Worldwide PC shipments fell by 9.5 percent year-on-year in the second quarter, hurt by restrained corporate technology spending and the strength of the US dollar, market researcher Gartner Inc said on Thursday.
Manufacturers shipped 68.4 million units last quarter, compared with 75.6 million a year earlier, the steepest annual decline since the third quarter of 2013. US unit sales fell 5.8 percent to 15.1 million, with desktop PCs hit particularly hard, Gartner said in a report.
The second quarter’s decline, following a 5.2 percent annual drop in the prior period, underscores the persistent challenges for PC makers in an increasingly mobile world dominated by smartphones and tablets. Consumers in emerging economies are buying fewer PCs, and corporations have moderated spending on technology following a slight bump in the middle of last year. PC shipments are forecast to post their fourth straight consecutive annual decline this year.
“When people look at the market decline by 10 percent they will say: ‘Oh my God this year is going to be dead’ — that’s not true,” Gartner principal analyst Mikako Kitagawa said in an interview. “We think the market is going to go to a low-single-digit growth in 2016 and ongoing, because fundamentally people are going to keep buying PCs, but market size is shrinking due to different devices.”
The strength of the US dollar has caused prices to rise for PCs in other currencies and this might have affected demand, Gartner said.
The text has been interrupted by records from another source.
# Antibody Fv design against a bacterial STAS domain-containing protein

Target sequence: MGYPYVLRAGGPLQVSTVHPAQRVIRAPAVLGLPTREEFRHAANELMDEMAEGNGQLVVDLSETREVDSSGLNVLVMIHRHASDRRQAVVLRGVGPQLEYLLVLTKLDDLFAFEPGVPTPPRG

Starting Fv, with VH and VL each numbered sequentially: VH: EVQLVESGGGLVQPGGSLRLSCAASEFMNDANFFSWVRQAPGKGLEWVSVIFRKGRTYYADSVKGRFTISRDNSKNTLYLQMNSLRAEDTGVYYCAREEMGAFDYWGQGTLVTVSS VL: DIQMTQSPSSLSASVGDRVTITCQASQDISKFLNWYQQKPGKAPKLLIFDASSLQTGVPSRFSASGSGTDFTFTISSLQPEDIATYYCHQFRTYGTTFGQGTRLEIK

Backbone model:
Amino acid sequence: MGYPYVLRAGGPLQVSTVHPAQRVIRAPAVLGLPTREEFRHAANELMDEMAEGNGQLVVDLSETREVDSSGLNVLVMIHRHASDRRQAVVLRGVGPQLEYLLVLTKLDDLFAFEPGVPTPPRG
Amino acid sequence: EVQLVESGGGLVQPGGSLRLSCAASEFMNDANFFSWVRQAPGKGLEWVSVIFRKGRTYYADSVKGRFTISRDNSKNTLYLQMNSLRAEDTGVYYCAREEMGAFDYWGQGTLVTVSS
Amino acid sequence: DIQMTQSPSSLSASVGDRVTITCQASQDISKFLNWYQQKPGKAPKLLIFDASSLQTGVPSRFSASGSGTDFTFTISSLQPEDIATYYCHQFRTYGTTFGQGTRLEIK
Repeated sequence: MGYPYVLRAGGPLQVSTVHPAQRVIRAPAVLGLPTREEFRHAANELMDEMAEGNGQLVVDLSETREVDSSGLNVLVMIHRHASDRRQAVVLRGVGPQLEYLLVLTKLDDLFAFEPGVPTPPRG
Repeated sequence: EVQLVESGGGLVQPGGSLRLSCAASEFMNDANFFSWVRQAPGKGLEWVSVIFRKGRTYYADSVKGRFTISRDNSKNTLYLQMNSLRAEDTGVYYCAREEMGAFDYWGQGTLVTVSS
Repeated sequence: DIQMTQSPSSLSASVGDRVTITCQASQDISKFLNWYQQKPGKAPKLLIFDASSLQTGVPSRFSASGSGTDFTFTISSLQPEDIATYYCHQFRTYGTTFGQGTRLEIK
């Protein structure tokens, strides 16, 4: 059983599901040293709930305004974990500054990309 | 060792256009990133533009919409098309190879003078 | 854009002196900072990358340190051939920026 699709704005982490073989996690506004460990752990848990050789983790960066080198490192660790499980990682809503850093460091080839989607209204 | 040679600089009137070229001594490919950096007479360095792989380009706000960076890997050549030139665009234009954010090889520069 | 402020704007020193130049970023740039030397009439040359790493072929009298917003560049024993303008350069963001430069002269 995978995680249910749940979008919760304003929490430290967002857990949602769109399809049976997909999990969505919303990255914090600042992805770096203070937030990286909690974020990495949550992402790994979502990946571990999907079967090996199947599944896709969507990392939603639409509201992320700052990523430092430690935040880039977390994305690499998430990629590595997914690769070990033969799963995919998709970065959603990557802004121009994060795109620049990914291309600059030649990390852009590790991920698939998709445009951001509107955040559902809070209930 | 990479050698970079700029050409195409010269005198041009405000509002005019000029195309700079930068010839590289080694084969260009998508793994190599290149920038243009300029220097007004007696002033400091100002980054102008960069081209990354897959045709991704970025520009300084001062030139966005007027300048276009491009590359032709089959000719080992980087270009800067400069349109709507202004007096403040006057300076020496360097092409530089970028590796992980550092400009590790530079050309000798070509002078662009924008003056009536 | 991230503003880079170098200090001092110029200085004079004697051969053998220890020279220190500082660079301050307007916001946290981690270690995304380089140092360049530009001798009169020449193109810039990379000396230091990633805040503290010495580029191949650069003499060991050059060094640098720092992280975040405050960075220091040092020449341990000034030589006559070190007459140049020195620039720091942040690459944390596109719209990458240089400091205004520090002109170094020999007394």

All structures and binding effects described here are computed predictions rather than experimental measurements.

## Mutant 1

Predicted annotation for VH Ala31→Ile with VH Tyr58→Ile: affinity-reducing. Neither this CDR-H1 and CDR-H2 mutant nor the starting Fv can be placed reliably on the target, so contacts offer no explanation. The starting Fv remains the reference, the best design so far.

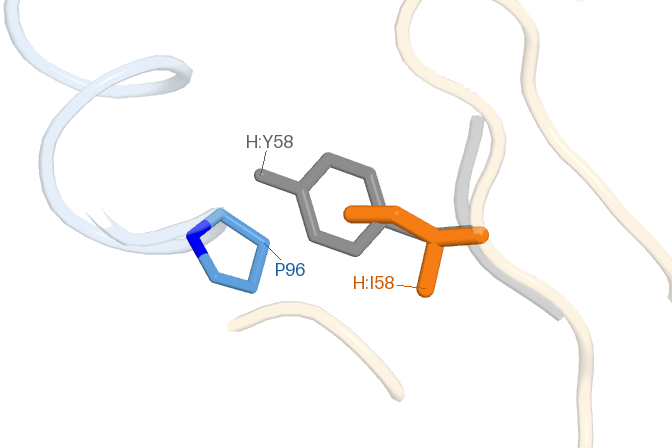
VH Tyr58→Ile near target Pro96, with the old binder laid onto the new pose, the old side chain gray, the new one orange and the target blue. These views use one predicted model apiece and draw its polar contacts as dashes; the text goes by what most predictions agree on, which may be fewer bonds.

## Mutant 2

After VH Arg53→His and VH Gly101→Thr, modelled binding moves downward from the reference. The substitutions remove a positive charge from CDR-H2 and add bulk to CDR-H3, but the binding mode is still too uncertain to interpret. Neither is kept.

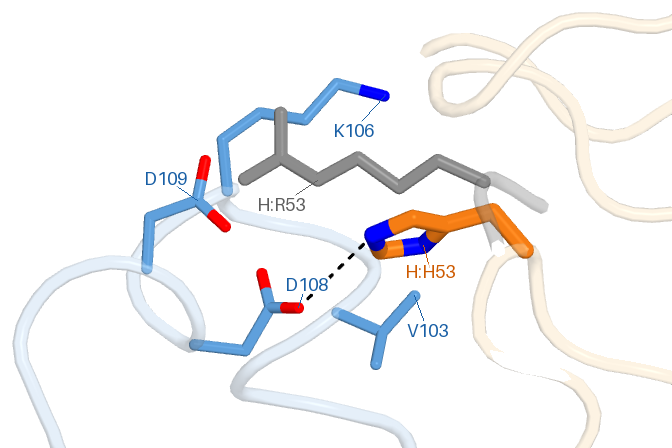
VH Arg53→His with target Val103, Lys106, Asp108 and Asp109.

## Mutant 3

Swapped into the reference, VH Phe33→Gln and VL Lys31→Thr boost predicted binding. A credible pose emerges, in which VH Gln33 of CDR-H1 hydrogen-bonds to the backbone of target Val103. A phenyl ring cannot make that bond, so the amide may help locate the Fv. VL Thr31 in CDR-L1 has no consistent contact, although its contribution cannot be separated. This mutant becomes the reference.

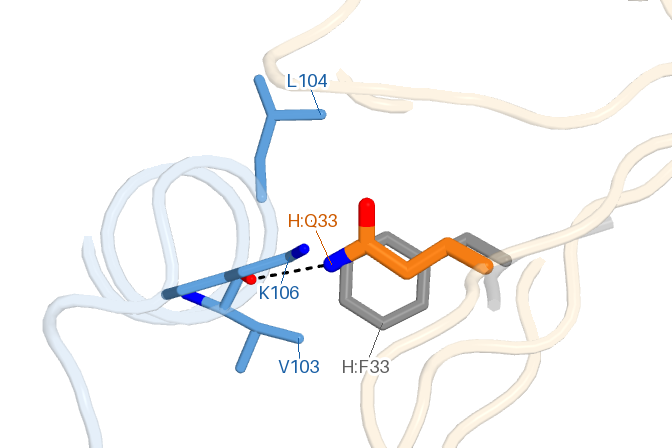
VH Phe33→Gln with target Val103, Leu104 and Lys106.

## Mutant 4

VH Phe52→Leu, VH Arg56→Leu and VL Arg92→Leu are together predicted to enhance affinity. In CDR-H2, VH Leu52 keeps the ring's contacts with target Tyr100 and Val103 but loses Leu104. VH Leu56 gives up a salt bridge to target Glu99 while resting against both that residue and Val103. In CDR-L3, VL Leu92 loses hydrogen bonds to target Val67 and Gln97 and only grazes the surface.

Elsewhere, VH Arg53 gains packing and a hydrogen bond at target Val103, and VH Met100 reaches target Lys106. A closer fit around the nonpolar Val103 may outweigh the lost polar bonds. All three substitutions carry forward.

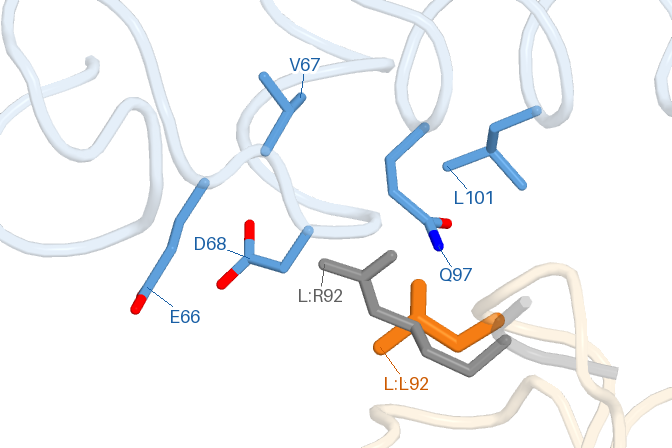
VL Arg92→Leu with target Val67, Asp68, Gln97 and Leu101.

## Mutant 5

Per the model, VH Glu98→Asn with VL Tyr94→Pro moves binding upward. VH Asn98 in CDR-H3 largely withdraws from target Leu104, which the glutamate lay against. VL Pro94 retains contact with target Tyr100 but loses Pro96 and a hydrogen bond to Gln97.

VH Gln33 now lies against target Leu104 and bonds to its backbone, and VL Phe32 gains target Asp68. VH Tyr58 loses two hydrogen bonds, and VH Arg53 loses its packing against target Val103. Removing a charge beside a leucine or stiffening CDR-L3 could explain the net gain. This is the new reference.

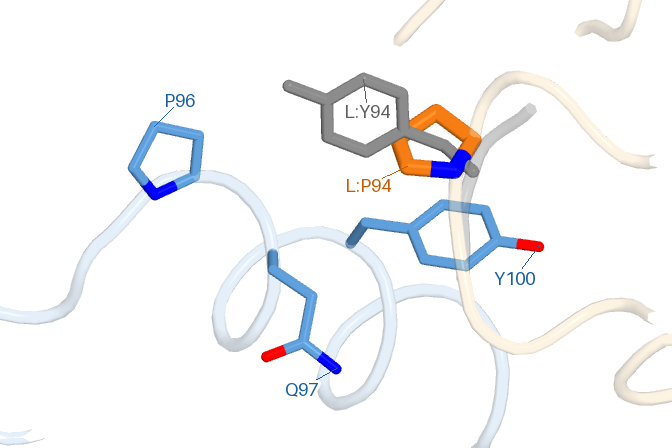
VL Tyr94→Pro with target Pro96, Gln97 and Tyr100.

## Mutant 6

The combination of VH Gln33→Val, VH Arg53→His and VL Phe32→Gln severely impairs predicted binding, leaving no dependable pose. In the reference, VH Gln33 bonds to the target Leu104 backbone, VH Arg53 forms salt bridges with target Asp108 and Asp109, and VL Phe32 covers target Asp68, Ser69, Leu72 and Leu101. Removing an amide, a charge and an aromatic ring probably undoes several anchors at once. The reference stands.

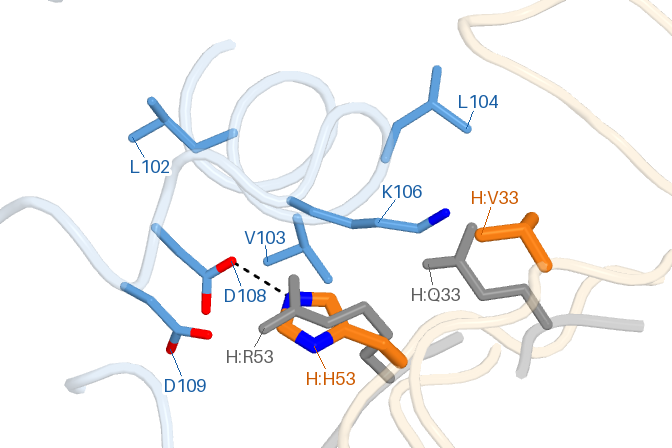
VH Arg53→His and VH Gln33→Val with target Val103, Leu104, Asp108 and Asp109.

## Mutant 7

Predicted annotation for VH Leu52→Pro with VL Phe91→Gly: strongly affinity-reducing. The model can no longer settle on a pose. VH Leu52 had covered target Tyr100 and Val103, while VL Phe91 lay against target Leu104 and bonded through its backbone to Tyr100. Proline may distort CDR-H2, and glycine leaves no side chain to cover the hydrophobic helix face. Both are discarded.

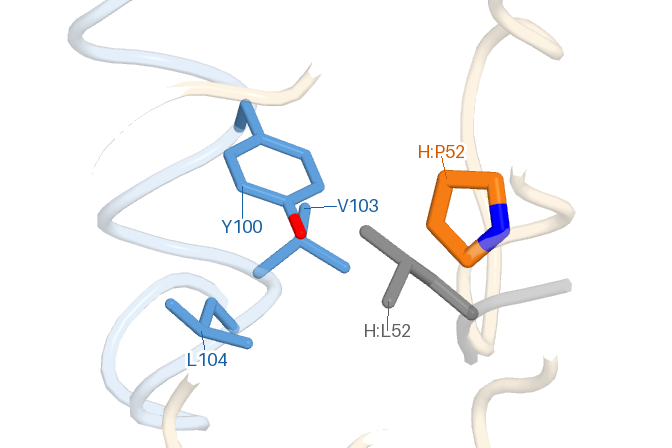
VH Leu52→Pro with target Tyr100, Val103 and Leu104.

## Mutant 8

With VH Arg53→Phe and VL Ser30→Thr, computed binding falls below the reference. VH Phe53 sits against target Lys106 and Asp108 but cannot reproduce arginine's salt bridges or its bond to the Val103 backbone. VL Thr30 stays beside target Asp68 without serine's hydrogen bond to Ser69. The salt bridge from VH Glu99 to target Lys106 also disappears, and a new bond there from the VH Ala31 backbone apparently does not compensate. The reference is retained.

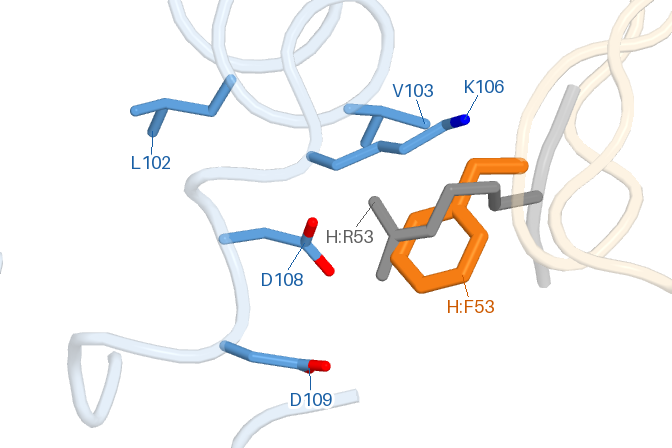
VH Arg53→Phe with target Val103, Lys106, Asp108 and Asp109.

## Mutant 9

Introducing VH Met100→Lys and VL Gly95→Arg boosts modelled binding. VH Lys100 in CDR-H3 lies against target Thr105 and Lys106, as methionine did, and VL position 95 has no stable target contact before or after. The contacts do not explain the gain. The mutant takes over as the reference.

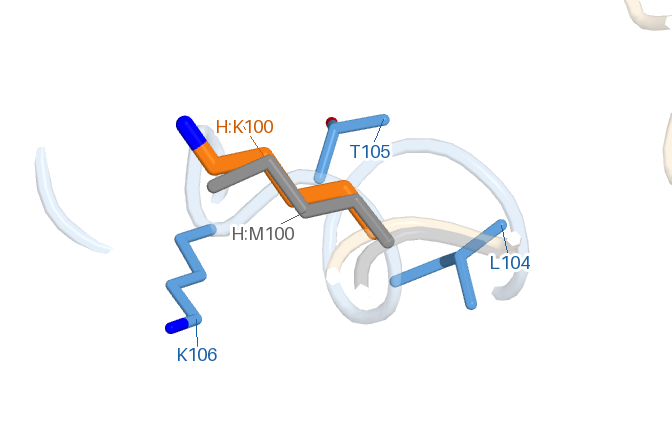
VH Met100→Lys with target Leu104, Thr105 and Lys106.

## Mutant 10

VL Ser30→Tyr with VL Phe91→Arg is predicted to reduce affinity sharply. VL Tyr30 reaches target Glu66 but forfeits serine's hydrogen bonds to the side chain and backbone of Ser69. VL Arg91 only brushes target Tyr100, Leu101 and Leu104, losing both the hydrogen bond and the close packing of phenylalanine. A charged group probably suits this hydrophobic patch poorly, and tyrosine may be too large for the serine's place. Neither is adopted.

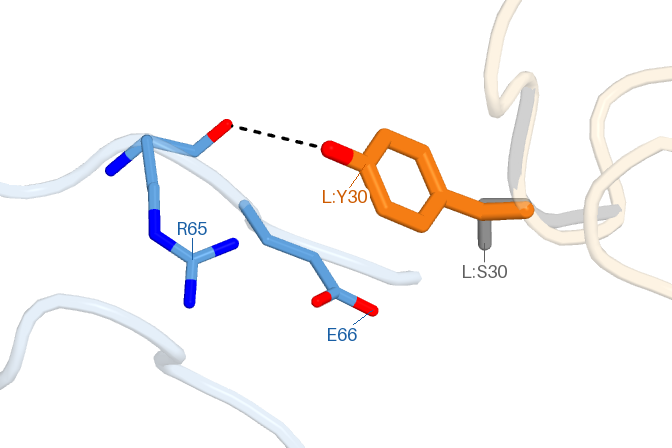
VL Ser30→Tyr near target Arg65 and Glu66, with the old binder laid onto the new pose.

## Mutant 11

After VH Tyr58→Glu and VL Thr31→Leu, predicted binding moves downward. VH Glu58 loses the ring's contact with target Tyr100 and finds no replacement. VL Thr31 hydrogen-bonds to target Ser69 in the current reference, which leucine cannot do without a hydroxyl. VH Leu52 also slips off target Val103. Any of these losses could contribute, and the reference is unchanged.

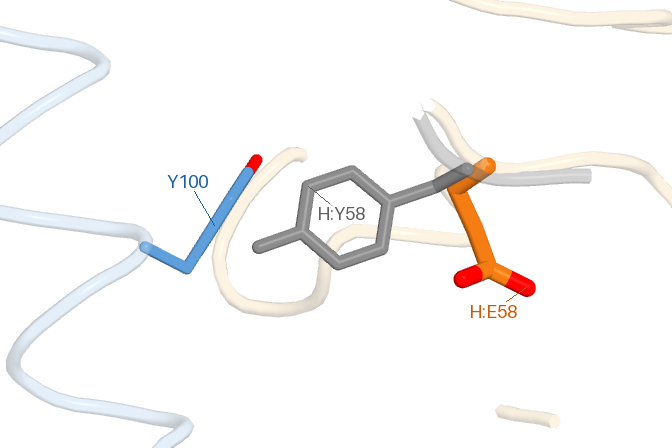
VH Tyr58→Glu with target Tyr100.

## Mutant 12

Rival researcher International Data Corp (IDC), which does not include tablets in its tally, also said global shipments slumped by 11.8 percent to 66.1 million units in the period, with the US market declining by 3.3 percent. The research firm attributed the drop to many of the same reasons highlighted by Gartner.
The slump last quarter took a toll on some PC-dependent companies, with microprocessor provider Advanced Micro Devices Inc lowering its quarterly sales forecast on Monday and memorychip maker Micron Technologies Inc doing the same last month.
Demand for PCs has been slightly depressed because of the coming introduction of Microsoft Corp’s next operating system, Windows 10, which is slated for the third quarter. The new software might not rejuvenate the PC market in the way it has in the past, because “many users will opt for a free OS upgrade rather than buying a new PC,” IDC vice president Loren Loverde said in a statement.
Lenovo Group Ltd (聯想) widened its lead as the top global supplier with a 19.7 percent share of the market, Gartner said. The company shipped 13.5 million PCs, down 6.8 percent from a year earlier. Hewlett-Packard Co’s shipments fell by 9.5 percent to 11.9 million, followed by Dell Inc, whose shipments shrank by 4.9 percent.